Problem details: Copy out each line of the data that holds the word "baseline".

Recorded information:
== == ==

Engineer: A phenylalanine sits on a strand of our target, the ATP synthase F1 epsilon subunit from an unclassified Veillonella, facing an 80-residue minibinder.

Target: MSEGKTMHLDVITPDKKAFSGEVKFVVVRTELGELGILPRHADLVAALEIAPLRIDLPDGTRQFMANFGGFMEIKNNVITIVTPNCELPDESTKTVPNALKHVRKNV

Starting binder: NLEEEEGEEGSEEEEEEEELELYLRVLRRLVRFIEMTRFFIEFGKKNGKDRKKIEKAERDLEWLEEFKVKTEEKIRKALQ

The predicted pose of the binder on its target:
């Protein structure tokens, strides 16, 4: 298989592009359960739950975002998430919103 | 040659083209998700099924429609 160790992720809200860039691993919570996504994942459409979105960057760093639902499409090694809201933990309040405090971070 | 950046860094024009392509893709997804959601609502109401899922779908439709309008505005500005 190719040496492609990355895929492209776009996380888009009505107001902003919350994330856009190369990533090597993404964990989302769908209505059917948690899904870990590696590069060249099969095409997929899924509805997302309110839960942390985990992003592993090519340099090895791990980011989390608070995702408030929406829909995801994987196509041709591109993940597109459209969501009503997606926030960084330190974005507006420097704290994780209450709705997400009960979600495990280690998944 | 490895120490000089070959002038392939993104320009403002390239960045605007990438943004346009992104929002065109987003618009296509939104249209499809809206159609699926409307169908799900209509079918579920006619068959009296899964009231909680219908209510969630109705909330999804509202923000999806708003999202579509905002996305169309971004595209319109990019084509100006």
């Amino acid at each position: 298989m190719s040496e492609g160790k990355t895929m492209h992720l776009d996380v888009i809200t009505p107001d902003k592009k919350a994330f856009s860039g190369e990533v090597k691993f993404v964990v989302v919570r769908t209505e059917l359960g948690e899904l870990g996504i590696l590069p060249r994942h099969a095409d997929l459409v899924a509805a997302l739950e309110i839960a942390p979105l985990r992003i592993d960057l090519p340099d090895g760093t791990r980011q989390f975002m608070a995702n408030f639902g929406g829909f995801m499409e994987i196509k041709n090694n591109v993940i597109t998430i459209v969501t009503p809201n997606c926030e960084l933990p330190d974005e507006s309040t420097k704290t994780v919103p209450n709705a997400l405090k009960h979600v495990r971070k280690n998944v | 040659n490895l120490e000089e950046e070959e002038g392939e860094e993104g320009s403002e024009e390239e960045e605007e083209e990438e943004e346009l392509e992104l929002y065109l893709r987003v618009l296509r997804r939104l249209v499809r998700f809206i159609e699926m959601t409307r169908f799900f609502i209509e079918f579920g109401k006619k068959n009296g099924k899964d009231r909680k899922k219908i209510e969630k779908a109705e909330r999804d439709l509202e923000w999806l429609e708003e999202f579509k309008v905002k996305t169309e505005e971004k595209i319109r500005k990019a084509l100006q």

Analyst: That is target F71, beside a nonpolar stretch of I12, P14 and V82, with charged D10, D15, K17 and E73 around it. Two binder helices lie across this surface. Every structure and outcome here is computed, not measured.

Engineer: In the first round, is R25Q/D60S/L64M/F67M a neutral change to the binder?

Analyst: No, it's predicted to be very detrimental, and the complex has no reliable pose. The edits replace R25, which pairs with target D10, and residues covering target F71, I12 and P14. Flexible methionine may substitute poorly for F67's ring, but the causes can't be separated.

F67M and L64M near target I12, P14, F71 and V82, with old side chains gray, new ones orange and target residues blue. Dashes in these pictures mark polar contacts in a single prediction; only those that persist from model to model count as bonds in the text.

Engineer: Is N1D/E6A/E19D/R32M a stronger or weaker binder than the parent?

== == ==

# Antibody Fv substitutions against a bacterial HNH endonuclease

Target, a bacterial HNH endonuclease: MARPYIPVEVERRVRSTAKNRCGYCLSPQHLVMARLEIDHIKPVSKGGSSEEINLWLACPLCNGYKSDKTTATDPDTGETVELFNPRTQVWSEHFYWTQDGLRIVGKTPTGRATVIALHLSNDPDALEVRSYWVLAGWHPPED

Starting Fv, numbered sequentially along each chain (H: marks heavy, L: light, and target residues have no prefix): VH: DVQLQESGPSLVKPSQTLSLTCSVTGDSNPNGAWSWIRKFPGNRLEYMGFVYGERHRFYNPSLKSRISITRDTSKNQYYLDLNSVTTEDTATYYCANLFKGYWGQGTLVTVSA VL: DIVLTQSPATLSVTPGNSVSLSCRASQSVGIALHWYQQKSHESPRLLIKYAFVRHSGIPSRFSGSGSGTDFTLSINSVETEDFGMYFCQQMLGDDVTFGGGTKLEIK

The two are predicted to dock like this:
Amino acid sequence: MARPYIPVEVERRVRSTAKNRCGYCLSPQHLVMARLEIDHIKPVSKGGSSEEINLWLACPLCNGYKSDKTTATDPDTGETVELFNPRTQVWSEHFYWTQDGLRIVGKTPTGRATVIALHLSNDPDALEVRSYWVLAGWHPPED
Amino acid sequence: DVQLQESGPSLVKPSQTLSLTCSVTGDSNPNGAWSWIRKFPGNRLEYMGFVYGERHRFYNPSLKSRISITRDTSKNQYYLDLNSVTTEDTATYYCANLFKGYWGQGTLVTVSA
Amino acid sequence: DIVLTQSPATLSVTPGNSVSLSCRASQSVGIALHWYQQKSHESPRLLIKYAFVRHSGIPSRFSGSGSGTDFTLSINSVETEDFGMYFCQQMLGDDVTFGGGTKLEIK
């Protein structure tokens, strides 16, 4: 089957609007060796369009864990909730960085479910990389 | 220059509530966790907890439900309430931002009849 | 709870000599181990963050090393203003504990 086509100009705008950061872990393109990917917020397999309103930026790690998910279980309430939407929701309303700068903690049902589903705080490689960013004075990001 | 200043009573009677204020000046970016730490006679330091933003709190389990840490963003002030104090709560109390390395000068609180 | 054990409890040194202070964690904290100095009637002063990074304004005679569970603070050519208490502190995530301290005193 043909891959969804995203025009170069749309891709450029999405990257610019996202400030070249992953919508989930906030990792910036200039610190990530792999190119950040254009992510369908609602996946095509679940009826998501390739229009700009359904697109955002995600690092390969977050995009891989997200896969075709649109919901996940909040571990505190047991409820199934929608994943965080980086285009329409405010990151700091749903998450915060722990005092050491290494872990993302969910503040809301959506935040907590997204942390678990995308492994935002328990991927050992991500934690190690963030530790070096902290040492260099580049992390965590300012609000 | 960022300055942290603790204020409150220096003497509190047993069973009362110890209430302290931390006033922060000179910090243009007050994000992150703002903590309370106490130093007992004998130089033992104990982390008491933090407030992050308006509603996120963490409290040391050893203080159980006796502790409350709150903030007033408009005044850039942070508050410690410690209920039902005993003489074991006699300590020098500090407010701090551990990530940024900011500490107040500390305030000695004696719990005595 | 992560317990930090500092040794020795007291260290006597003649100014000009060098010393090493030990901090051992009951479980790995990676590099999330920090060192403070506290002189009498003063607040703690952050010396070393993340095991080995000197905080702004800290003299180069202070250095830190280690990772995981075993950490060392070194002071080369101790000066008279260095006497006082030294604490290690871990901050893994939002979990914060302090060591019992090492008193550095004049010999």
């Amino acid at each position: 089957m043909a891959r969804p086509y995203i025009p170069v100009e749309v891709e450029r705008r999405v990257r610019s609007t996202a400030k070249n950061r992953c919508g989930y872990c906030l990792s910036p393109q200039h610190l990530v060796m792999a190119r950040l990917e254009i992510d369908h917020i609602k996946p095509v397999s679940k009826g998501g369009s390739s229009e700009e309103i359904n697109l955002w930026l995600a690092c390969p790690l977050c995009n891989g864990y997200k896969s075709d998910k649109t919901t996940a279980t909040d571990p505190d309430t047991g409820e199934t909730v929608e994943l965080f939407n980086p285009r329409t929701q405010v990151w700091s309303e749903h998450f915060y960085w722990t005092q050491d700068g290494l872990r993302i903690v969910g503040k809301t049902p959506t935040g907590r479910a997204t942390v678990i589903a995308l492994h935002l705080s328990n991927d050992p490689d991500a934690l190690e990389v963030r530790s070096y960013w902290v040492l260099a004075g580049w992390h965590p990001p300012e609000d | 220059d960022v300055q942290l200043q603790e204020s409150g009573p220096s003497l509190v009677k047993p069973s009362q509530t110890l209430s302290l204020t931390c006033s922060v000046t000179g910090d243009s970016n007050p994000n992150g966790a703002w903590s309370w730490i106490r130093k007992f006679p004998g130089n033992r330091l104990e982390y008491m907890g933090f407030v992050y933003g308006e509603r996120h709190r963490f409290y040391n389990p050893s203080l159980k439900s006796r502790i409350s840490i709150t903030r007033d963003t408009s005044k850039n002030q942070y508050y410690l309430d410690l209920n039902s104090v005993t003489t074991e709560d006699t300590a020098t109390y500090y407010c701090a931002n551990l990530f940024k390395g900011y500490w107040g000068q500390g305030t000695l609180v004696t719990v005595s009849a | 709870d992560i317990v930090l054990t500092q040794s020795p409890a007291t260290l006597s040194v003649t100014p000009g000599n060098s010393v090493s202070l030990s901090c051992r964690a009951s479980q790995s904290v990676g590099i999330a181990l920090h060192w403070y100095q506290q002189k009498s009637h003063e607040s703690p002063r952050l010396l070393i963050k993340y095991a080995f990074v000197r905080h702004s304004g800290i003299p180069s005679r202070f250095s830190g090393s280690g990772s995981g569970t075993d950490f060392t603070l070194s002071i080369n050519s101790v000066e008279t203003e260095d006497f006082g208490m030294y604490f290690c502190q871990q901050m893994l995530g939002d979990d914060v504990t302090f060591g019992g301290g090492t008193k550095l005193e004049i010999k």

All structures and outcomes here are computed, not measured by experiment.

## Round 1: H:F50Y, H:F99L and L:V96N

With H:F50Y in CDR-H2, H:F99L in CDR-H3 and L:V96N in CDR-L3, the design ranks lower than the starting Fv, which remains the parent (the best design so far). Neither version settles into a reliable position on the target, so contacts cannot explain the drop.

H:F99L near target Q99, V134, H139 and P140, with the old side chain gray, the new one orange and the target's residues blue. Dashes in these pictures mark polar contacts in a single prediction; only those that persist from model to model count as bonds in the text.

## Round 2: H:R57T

== == ==

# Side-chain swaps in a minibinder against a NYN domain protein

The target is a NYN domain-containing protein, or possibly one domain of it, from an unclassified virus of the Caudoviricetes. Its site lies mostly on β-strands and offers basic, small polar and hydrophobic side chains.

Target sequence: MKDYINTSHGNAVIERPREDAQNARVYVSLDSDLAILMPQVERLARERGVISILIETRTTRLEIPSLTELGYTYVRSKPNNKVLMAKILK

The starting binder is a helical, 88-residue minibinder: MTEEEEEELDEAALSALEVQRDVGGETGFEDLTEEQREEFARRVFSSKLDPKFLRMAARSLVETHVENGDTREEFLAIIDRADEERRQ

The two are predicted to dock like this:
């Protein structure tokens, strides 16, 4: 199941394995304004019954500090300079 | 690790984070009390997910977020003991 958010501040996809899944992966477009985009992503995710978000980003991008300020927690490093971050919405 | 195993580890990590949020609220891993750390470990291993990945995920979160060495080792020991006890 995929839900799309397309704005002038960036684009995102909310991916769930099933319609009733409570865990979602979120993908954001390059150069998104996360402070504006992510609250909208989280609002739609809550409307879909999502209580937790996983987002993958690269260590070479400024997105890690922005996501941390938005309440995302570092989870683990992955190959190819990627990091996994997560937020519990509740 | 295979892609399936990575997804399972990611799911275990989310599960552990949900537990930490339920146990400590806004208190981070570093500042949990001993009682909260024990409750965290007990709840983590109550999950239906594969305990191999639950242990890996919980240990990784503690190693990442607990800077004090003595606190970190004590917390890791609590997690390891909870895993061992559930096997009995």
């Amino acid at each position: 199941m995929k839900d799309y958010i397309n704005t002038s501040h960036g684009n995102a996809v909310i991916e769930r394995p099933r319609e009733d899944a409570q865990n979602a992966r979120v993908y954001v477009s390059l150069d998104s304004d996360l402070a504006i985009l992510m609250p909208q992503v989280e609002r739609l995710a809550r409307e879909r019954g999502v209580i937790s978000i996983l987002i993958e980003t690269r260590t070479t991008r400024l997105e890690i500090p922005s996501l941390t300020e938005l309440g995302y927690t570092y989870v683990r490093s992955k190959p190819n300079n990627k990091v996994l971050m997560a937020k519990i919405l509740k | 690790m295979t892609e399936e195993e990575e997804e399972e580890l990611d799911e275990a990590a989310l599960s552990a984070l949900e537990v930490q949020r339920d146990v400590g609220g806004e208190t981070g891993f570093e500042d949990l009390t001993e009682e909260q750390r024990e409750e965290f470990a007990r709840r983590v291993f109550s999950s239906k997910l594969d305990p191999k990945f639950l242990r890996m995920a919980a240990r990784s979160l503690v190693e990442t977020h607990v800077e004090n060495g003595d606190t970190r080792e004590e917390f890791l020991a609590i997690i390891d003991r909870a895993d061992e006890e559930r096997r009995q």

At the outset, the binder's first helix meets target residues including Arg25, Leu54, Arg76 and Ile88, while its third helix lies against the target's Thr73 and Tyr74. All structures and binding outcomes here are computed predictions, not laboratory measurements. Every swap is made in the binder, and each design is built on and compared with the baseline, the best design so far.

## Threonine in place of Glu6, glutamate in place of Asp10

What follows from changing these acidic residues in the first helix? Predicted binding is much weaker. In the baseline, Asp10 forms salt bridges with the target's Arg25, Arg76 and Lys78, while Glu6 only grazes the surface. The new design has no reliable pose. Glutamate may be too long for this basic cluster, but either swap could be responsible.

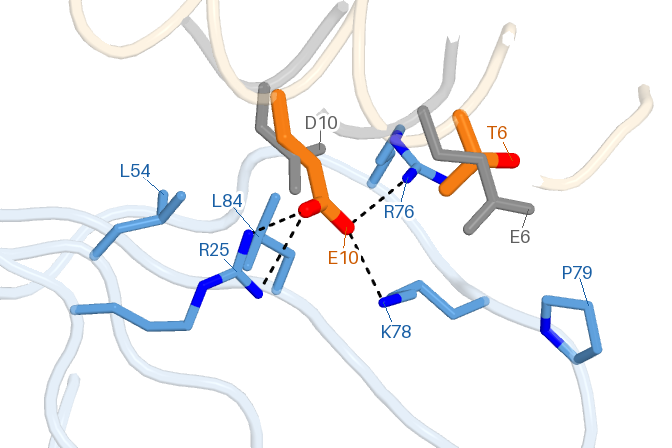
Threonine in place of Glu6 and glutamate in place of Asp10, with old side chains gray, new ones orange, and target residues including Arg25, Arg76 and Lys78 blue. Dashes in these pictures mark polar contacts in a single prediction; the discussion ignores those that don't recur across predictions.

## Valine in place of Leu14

== == ==

Response to this exercise:
At the outset, the binder's first helix meets target residues including Arg25, Leu54, Arg76 and Ile88, while its third helix lies against the target's Thr73 and Tyr74. All structures and binding outcomes here are computed predictions, not laboratory measurements. Every swap is made in the binder, and each design is built on and compared with the baseline, the best design so far.
What follows from changing these acidic residues in the first helix? Predicted binding is much weaker. In the baseline, Asp10 forms salt bridges with the target's Arg25, Arg76 and Lys78, while Glu6 only grazes the surface. The new design has no reliable pose. Glutamate may be too long for this basic cluster, but either swap could be responsible.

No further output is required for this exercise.